What makes this possible? Despite the bodily stress reactions we have that are inborn, how we interpret those reactions can dramatically shift how we react.
In the early 1960s, two psychologists, Stanley Schachter and Jerome Singer showed that cueing people about how to view their experiences can dramatically shift how they actually react.
Their studies were complex, but, basically, they assessed how the effects of a drug that produced high arousal (standard pharmaceutical adrenalin) changed, depending on the context in which the drug was administered.
If people injected with pharmaceutical adrenalin, which produces a typical stress response with rapid heart rate, sweating, and so forth), were in a situation in which a stooge feigned anger, they were more likely to be angry.
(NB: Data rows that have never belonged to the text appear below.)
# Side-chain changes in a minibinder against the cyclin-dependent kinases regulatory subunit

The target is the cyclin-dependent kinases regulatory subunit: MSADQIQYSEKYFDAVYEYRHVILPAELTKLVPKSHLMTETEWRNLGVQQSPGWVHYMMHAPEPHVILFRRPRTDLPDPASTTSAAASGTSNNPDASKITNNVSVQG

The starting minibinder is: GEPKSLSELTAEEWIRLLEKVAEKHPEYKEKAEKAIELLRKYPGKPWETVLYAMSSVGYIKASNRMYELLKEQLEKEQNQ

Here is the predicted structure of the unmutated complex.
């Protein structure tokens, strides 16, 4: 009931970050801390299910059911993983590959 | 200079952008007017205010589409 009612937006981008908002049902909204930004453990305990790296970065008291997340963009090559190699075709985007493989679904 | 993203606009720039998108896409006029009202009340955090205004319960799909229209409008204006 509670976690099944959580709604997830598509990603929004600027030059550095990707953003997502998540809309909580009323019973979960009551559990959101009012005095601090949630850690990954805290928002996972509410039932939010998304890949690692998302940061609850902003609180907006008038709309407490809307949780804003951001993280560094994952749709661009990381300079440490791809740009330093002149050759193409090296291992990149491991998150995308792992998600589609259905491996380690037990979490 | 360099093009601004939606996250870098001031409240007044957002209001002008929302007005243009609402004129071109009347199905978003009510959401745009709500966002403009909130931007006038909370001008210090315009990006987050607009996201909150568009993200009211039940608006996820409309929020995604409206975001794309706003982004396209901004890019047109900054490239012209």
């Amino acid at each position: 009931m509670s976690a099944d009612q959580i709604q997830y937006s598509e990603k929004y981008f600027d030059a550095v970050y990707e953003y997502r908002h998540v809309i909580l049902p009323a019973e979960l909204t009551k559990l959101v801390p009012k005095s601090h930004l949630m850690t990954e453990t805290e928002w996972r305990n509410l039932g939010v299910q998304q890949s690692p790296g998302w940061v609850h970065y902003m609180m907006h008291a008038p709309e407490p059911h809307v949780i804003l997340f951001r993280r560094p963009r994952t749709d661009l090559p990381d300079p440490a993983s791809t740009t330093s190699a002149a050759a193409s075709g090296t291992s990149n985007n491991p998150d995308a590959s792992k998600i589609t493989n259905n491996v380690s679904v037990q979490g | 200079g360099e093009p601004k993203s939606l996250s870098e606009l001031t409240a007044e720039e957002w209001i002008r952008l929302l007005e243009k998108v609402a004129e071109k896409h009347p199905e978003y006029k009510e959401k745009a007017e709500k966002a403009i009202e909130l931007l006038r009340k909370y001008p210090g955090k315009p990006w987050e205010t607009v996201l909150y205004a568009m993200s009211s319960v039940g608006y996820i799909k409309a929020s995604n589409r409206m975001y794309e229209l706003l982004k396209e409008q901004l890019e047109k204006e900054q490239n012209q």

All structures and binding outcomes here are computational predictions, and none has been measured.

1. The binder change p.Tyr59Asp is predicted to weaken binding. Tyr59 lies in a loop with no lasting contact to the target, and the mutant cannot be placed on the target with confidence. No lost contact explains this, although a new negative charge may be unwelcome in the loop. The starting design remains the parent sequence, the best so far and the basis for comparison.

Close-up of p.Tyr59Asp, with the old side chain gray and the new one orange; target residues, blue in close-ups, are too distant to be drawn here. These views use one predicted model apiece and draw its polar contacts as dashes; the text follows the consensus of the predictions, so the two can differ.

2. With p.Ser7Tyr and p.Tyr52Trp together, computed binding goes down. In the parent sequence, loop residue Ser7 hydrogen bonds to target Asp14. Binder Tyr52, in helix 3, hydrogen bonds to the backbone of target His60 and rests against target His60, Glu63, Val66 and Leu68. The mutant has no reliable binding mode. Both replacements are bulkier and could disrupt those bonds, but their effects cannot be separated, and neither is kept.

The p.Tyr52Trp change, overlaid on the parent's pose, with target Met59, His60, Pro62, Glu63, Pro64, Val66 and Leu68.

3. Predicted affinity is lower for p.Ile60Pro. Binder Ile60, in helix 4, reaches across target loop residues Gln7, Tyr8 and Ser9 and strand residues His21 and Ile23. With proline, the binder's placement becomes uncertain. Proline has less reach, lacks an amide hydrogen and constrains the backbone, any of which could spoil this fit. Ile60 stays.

If the stooge feigned euphoria, they became more silly and playful.
Anything that changes how we view our bodily reactions has the power to determine whether we end up distressed and defeated or end up feeling euphoric, or heaven knows what else. The point is that the physiological reaction is not the boss. It has a vote, but it’s not the boss.
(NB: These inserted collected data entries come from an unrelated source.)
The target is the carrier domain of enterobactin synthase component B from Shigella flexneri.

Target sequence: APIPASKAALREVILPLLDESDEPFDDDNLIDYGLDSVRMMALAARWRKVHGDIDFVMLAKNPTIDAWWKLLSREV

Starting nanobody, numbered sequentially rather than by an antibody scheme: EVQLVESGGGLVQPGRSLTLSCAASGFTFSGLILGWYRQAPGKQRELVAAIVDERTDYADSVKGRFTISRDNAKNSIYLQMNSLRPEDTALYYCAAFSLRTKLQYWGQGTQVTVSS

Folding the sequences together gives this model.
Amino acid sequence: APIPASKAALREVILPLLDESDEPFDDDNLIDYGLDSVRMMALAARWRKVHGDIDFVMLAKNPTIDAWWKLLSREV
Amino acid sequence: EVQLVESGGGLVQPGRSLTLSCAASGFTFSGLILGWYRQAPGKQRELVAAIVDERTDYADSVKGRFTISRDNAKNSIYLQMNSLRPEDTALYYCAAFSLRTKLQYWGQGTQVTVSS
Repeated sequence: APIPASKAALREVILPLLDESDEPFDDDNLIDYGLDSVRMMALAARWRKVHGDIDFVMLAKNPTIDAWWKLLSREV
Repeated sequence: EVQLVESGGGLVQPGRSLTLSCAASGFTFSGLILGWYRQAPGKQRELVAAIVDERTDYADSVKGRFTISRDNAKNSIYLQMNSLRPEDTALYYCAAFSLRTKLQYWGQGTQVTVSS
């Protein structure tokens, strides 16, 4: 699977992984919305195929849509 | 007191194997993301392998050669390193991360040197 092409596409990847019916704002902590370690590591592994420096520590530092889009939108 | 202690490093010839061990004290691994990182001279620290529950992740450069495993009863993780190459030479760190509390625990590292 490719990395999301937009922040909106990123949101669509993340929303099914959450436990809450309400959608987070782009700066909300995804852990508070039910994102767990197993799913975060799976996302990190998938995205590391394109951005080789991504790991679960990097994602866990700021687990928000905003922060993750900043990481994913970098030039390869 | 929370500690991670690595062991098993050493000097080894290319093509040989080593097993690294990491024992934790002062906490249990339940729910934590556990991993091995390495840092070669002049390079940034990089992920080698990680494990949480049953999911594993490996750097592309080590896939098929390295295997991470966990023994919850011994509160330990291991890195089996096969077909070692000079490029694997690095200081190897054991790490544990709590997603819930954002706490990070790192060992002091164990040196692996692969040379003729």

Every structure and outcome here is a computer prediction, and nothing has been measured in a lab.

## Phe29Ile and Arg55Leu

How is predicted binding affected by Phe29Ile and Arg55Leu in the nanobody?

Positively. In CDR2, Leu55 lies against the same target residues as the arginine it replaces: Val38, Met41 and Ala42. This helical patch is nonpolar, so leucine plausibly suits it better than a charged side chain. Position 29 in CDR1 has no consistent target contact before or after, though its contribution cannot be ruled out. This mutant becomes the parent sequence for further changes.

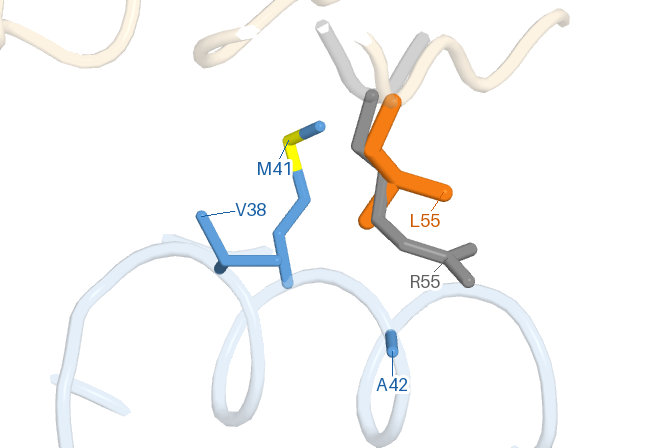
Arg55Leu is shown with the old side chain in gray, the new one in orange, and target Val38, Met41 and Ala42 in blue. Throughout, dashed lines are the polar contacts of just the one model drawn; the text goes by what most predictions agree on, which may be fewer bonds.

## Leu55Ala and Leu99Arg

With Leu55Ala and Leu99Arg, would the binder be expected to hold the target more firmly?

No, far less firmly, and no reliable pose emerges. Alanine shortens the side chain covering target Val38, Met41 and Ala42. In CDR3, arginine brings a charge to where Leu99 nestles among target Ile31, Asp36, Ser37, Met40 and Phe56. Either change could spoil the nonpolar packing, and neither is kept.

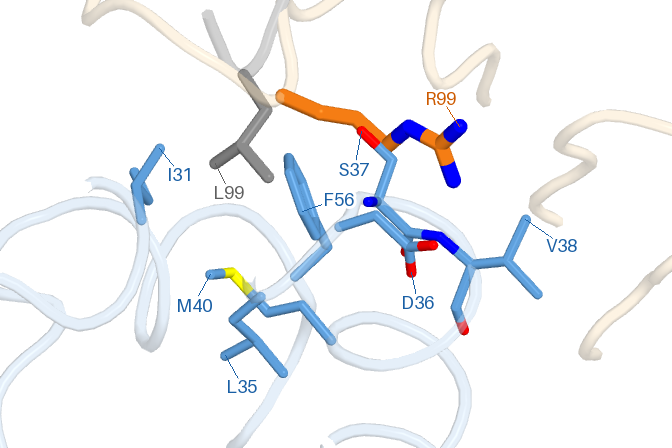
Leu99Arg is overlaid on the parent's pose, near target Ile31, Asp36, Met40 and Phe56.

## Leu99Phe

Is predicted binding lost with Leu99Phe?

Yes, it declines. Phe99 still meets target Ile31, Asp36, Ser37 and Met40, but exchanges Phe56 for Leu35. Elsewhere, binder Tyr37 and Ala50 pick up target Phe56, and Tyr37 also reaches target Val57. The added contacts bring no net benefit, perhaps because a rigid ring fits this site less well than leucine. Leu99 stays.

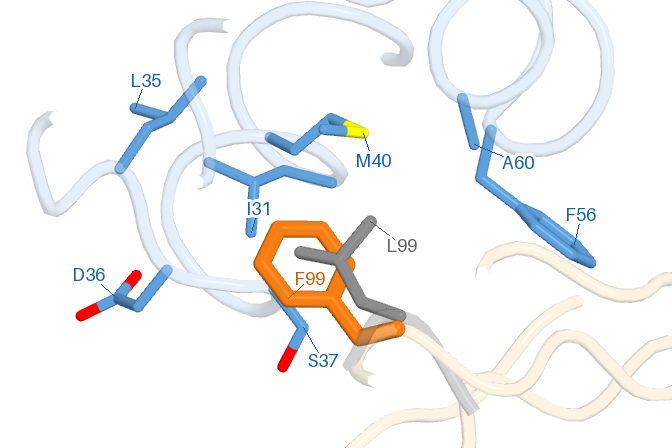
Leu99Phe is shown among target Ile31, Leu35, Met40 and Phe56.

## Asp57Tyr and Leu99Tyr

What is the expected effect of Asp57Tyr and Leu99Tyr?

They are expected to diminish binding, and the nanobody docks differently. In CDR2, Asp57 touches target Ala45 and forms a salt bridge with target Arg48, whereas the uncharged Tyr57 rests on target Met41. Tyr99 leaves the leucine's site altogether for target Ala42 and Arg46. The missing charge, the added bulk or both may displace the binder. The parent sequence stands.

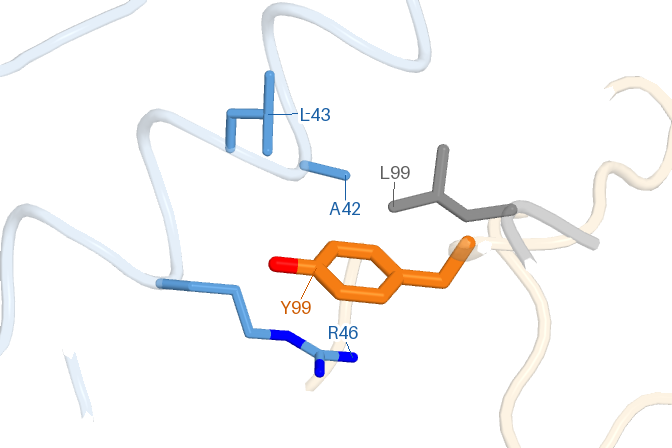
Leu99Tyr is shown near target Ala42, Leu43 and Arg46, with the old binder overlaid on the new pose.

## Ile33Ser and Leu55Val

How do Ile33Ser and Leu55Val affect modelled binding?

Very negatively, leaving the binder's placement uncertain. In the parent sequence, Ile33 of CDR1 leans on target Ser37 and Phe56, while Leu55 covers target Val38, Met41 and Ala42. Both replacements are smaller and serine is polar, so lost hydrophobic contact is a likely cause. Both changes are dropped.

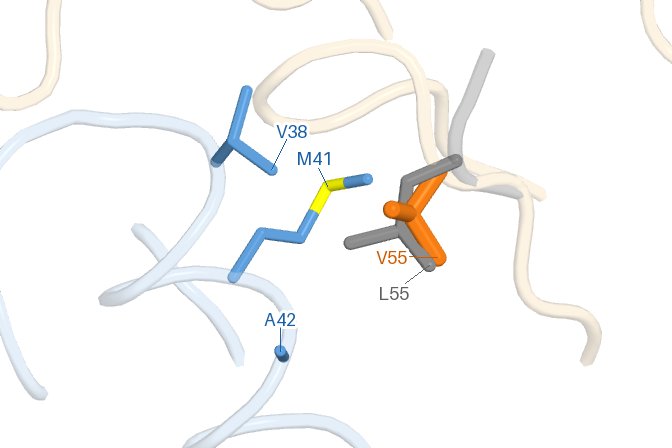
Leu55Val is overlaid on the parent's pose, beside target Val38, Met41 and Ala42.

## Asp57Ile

So if you have powerful feelings and symptoms when you face stress, you can still fall back on your thought patterns to use that power to support you.
Bodily responses to life’s demands commonly provide protection from threats. So getting rid of those reactions is not necessarily a good path to resilience. Important research shows that those who are resilient have physiological responses to stress as intense as those who are less resilient.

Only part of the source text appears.